Política não é diplomacia:
E Lula precisa lembrar disso.
Presidente Lula concede entrevista à Christiane Amanpour, da CNN • Reprodução CMM.
A política busca apoio, a diplomacia constrói estabilidade. Uma mobiliza discursos; a outra exige silêncio estratégico. Ambas são ferramentas essenciais do poder, mas não podem ser confundidas. No cenário internacional, saber distinguir entre elas é uma virtude — e, mais que isso, uma responsabilidade de quem fala em nome de um país.
Na entrevista concedida à jornalista Christiane Amanpour, o presidente Lula trocou a linguagem da diplomacia pelo tom de palanque. Ao afirmar que Donald Trump “não foi eleito para ser imperador do mundo” e que, se o 6 de janeiro tivesse ocorrido no Brasil, ele “já estaria sendo julgado e provavelmente condenado” — como Jair Bolsonaro —, Lula falou como político que confronta a extrema direita. Mas se esqueceu de que, ali, representava o Brasil diante de uma das maiores potências econômicas e de um parceiro comercial estratégico.
Não se trata de suavizar verdades nem de recuar diante de princípios. Trata-se de entender que, no palco da diplomacia, a escolha do momento e da forma pode reforçar ou enfraquecer o próprio argumento. E, nesse caso, a fala pública de Lula ocorreu justamente quando negociações paralelas tentam reverter a decisão de Trump de elevar tarifas sobre produtos brasileiros em até 50%.
Mais do que declarações de impacto, o que o Brasil precisa é proteger setores econômicos estratégicos — como o aço, o café, o suco de laranja e a Embraer — que não só sustentam empregos e produção interna, mas também impactam cadeias produtivas nos próprios Estados Unidos.
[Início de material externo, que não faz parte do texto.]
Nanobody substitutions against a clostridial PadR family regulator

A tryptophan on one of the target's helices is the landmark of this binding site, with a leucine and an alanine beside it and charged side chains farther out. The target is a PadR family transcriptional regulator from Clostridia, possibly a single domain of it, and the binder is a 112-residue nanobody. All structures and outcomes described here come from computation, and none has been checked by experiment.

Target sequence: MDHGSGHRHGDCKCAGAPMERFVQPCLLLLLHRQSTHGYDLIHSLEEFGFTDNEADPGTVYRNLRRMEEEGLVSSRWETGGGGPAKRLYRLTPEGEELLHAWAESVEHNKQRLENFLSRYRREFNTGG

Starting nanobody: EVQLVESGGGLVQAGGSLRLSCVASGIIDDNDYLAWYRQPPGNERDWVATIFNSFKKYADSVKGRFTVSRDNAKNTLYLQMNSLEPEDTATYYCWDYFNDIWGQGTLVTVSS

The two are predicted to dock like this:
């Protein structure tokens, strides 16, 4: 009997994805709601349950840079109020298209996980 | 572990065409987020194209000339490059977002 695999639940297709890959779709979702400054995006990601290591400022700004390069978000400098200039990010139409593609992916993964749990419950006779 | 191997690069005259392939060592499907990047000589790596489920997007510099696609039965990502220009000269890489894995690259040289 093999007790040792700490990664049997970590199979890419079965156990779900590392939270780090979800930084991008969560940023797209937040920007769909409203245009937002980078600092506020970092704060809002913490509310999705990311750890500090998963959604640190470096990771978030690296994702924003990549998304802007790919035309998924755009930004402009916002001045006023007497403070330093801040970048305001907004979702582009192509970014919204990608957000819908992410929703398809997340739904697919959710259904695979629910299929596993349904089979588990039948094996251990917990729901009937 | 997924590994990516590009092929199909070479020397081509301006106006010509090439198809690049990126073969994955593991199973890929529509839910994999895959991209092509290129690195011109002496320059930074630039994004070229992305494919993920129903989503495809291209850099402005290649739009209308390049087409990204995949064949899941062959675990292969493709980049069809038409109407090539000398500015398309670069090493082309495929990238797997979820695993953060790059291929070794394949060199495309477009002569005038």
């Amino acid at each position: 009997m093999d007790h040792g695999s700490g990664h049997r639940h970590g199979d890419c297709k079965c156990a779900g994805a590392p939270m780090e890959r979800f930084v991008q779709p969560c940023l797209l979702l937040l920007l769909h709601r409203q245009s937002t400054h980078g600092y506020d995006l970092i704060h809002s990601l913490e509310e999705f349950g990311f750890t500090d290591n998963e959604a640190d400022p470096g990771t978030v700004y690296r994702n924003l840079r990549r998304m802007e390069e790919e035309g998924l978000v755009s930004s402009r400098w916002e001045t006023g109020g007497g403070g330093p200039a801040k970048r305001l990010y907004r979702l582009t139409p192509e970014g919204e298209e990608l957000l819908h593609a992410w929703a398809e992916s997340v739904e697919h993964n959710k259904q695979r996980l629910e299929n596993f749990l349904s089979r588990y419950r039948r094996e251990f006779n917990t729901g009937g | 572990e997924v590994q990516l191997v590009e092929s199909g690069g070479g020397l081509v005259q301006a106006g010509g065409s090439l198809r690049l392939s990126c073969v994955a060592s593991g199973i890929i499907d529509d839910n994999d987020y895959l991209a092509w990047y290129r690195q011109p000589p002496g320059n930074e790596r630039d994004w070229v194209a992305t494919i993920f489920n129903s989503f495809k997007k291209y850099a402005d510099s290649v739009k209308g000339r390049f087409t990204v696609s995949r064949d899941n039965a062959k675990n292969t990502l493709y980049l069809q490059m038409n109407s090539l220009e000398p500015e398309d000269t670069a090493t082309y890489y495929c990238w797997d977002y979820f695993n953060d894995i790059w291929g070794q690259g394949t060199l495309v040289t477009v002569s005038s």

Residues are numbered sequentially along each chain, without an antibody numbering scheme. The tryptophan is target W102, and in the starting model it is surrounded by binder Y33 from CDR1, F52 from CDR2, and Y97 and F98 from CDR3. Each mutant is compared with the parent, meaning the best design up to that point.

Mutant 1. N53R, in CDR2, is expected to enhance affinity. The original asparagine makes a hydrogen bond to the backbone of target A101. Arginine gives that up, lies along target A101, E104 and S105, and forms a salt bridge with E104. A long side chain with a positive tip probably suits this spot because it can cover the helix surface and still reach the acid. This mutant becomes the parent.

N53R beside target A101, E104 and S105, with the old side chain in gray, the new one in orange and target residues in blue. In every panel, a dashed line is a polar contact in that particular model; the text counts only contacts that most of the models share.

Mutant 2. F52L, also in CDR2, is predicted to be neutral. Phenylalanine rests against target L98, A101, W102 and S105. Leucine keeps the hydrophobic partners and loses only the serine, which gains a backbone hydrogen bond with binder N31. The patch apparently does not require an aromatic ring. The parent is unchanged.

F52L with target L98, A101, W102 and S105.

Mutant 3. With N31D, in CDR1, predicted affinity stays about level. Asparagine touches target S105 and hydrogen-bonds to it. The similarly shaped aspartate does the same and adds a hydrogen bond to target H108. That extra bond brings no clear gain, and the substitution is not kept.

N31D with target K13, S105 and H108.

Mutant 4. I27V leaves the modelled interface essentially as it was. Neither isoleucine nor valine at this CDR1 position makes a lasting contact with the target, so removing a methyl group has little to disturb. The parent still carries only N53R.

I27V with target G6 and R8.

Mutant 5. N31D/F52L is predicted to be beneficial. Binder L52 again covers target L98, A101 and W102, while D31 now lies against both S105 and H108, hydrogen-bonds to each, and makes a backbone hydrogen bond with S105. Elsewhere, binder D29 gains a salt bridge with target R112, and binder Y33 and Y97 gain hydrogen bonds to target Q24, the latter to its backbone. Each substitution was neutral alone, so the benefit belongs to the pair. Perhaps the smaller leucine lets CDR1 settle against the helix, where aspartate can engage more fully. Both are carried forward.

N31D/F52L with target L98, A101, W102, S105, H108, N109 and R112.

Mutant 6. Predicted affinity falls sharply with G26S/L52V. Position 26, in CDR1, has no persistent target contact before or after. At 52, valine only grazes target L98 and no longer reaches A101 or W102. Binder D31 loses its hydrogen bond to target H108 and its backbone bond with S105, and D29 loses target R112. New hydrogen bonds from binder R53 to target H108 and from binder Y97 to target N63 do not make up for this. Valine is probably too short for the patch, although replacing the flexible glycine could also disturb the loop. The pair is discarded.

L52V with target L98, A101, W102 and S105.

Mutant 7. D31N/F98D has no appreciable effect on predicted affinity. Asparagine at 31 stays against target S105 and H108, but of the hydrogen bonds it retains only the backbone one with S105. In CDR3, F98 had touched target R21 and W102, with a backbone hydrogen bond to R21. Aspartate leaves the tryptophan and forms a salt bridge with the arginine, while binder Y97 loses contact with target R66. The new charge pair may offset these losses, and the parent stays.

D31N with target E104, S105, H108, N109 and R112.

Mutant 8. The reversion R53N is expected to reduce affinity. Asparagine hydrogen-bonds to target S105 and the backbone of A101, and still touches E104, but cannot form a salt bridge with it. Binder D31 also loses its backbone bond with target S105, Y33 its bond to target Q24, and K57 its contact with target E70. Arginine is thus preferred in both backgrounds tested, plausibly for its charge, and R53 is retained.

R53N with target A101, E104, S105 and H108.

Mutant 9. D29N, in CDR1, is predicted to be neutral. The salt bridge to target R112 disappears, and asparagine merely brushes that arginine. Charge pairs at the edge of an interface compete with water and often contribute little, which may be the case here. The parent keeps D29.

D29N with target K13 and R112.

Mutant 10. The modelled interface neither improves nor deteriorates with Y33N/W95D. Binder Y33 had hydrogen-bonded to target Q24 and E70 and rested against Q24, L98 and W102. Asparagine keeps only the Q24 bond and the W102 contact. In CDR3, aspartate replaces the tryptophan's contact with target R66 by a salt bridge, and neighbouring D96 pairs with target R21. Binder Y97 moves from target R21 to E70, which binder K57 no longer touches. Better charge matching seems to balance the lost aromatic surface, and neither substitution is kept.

Confrontar Trump agora, no campo da retórica, não serve a esses interesses. Ao contrário: pode torná-los ainda mais vulneráveis a decisões unilaterais movidas por ego e cálculo eleitoral.
Lula já demonstrou habilidade política ao longo de sua trajetória — do sindicalismo à presidência. Mas deveria saber que, na diplomacia, o excesso de protagonismo pode ser um ruído. Ao usar a entrevista como extensão de seu palanque, tentando medir forças com Trump no campo da visibilidade, comprometeu a discrição que o momento exigia. E, se o objetivo era defender o Brasil, a estratégia foi equivocada.
Quando perguntado se as relações entre Brasil e Estados Unidos estavam em crise, Lula respondeu que não. Mas se, por acaso, estiver errado, talvez essa entrevista tenha inaugurado o início dessa tensão. E ela não vem do conteúdo em si, mas da forma — e da insistência em transformar princípios em armas públicas, quando o que se exige é precisão diplomática e clareza nos bastidores.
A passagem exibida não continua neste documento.